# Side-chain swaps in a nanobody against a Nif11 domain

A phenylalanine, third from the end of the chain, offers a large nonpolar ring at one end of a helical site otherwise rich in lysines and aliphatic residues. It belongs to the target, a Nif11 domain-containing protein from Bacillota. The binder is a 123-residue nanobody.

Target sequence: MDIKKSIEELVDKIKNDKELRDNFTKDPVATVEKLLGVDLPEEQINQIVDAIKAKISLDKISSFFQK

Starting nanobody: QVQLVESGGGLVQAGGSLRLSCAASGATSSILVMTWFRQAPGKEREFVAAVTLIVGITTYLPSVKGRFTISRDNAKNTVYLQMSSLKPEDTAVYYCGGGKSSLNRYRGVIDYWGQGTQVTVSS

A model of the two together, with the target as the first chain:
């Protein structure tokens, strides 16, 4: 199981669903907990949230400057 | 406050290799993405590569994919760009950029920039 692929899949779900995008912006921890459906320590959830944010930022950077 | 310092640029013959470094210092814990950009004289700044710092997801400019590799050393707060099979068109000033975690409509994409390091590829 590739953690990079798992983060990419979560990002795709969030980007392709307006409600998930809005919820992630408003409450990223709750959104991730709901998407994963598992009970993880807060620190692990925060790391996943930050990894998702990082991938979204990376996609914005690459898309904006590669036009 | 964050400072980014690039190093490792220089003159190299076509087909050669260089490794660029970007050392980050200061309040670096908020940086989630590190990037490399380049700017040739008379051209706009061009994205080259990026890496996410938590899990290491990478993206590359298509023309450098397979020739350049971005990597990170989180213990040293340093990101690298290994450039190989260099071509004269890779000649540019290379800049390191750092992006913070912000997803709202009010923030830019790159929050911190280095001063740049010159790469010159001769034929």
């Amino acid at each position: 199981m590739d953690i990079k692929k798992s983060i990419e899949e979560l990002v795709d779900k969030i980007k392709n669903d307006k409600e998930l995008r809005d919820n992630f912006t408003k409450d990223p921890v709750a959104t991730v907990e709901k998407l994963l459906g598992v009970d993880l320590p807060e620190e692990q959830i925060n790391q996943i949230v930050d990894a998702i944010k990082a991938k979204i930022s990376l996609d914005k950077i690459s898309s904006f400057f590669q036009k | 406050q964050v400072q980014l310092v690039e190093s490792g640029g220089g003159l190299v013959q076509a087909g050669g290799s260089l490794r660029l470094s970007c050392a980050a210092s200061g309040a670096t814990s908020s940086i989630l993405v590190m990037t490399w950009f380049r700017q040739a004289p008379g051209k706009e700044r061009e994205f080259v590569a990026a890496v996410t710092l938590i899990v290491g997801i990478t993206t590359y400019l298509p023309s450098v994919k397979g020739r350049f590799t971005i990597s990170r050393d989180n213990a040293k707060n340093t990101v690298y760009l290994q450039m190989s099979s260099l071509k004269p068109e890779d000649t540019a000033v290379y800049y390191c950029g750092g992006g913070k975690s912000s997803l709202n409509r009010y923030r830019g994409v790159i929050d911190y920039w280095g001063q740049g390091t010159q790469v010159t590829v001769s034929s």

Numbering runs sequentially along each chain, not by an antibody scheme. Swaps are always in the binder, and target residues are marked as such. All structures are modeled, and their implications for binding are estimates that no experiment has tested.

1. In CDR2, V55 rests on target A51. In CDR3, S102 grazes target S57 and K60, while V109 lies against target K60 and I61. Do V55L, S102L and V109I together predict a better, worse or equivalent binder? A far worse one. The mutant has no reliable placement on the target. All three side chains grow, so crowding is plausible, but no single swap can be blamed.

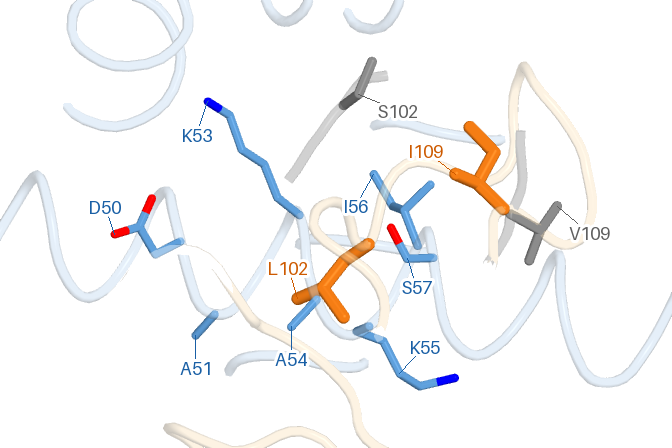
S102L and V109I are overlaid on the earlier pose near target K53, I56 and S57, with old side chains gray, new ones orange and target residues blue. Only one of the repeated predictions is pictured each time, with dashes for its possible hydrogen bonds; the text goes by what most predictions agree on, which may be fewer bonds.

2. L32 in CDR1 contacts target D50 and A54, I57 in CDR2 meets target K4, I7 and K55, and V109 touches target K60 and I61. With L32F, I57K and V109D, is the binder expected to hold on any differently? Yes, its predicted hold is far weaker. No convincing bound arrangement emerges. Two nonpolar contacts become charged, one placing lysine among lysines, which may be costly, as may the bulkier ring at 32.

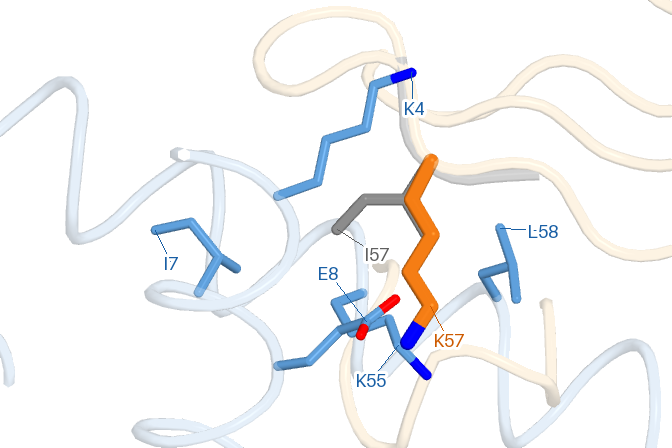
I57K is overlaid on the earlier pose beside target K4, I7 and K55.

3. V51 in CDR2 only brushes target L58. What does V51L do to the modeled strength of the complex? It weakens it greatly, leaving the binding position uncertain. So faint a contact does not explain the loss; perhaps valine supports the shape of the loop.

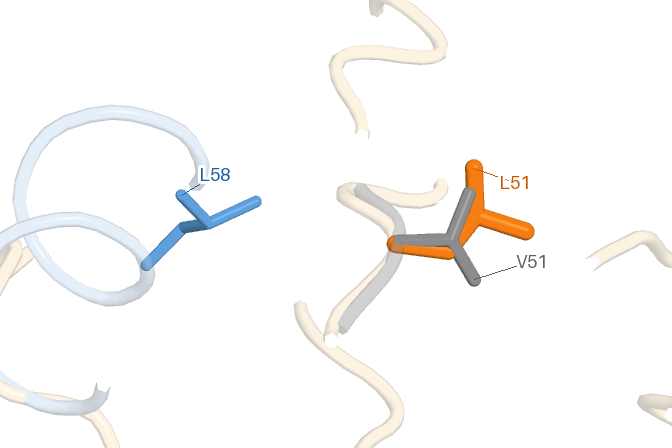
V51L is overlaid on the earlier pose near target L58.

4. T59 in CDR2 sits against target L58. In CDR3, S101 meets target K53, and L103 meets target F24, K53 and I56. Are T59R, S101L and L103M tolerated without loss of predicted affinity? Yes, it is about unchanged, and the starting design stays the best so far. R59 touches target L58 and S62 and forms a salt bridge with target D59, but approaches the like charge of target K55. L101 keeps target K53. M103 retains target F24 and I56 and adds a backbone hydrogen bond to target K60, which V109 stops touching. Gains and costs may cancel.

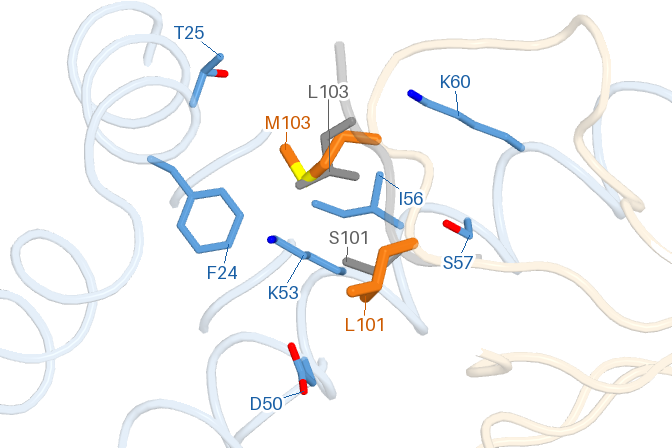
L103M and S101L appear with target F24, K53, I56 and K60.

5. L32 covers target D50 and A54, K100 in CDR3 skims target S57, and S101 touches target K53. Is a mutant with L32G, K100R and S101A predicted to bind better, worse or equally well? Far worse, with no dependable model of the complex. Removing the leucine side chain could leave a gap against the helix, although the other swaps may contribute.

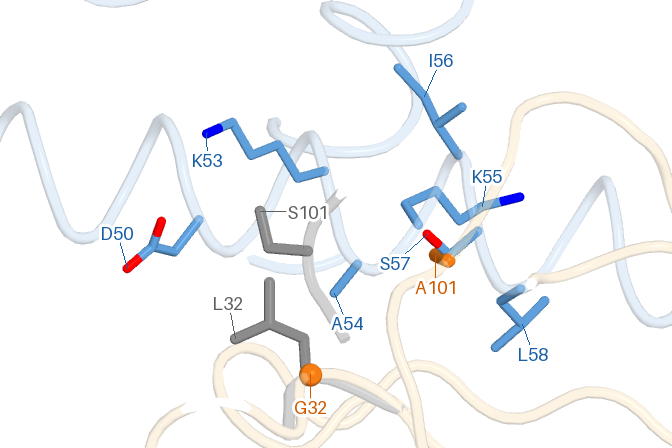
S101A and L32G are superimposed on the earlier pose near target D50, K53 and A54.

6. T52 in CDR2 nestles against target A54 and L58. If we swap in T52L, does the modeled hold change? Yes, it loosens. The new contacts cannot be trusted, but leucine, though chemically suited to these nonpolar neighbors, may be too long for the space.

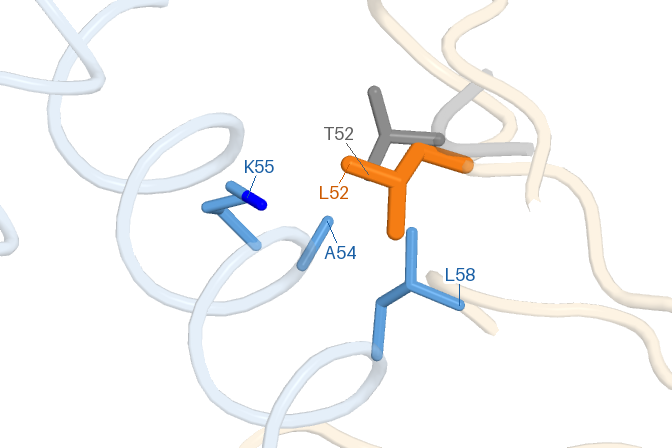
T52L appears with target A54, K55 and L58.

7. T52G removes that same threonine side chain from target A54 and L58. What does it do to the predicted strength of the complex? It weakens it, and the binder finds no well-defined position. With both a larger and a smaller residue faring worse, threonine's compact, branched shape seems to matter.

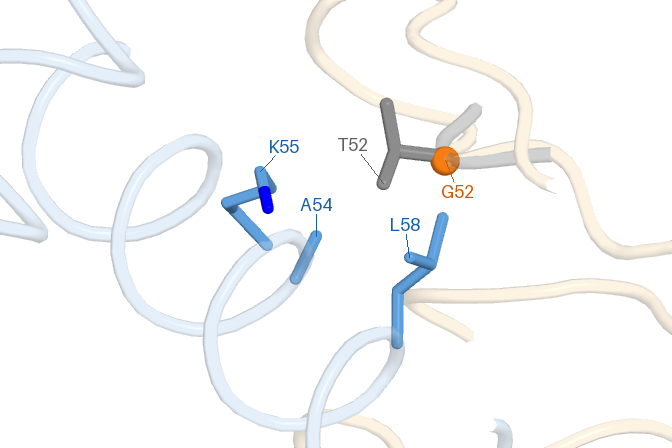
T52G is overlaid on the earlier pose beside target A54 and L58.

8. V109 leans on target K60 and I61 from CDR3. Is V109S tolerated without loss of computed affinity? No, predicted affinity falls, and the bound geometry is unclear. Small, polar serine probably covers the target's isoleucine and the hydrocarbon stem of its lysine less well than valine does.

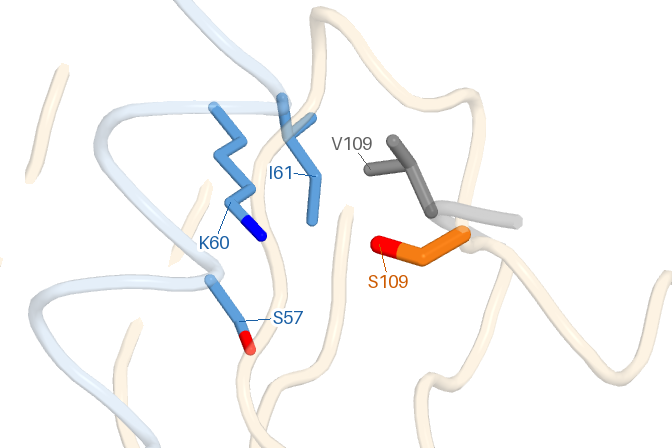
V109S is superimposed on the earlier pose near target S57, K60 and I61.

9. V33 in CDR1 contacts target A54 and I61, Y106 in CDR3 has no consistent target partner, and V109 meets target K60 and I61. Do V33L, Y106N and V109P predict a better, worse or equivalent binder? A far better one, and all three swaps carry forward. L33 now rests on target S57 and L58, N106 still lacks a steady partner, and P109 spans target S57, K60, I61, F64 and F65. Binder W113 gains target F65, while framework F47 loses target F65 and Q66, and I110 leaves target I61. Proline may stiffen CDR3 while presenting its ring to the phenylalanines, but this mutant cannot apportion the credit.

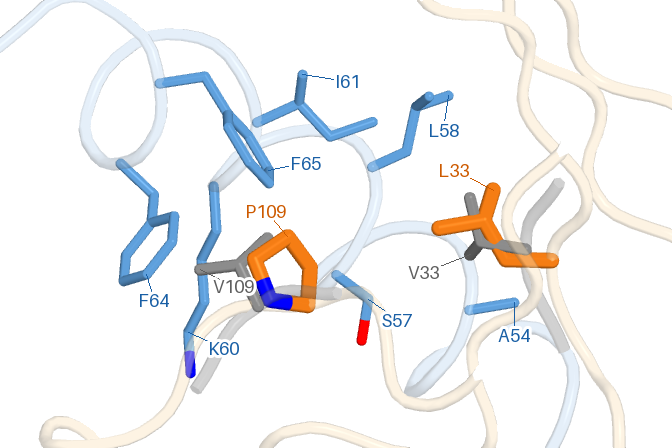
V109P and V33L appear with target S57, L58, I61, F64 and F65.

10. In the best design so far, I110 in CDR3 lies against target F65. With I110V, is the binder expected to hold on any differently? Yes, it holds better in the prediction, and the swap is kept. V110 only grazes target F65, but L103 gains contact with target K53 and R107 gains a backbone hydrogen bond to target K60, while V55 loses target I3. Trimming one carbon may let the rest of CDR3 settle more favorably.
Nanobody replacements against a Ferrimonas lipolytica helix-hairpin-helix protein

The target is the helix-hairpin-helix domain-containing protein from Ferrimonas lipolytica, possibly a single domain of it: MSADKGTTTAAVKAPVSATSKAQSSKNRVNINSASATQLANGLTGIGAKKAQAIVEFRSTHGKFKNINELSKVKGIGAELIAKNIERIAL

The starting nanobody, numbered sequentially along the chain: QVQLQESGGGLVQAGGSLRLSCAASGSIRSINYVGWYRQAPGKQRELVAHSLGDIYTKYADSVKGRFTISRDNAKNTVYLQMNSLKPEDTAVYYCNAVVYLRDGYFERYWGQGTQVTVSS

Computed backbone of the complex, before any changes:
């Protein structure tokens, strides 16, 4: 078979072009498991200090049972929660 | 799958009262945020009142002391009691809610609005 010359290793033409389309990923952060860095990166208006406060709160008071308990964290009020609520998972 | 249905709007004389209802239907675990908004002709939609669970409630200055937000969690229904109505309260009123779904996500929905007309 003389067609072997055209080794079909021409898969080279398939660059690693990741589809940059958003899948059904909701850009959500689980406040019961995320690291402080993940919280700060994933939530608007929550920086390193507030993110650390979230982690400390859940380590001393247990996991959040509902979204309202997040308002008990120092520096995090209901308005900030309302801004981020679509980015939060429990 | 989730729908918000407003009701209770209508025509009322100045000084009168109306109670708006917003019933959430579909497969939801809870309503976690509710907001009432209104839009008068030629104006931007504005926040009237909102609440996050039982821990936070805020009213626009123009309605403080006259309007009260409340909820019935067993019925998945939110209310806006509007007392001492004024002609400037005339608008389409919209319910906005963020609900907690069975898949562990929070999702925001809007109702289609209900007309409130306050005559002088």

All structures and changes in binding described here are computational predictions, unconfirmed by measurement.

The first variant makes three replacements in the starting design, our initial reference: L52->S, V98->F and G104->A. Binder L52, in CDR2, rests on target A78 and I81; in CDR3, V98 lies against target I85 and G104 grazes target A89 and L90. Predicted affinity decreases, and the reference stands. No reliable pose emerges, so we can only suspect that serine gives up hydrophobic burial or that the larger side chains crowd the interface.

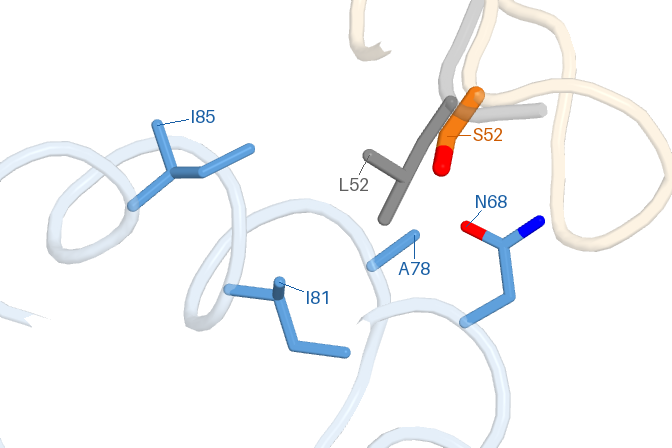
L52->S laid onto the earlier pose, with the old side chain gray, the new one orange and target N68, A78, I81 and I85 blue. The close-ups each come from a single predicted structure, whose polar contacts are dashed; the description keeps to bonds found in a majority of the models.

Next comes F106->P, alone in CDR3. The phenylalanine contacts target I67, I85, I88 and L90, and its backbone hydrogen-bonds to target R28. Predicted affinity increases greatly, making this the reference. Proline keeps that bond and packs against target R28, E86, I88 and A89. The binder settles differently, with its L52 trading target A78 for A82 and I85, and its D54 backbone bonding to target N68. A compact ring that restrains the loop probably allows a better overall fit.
+ + + +
Work required:
In the listing above, find the line with "2. L32 in CDR1" and the line with "V51L is overlaid". Transcribe those two and everything between, exactly, leaving out pictures.

Task response:
2. L32 in CDR1 contacts target D50 and A54, I57 in CDR2 meets target K4, I7 and K55, and V109 touches target K60 and I61. With L32F, I57K and V109D, is the binder expected to hold on any differently? Yes, its predicted hold is far weaker. No convincing bound arrangement emerges. Two nonpolar contacts become charged, one placing lysine among lysines, which may be costly, as may the bulkier ring at 32.

I57K is overlaid on the earlier pose beside target K4, I7 and K55.

3. V51 in CDR2 only brushes target L58. What does V51L do to the modeled strength of the complex? It weakens it greatly, leaving the binding position uncertain. So faint a contact does not explain the loss; perhaps valine supports the shape of the loop.

V51L is overlaid on the earlier pose near target L58.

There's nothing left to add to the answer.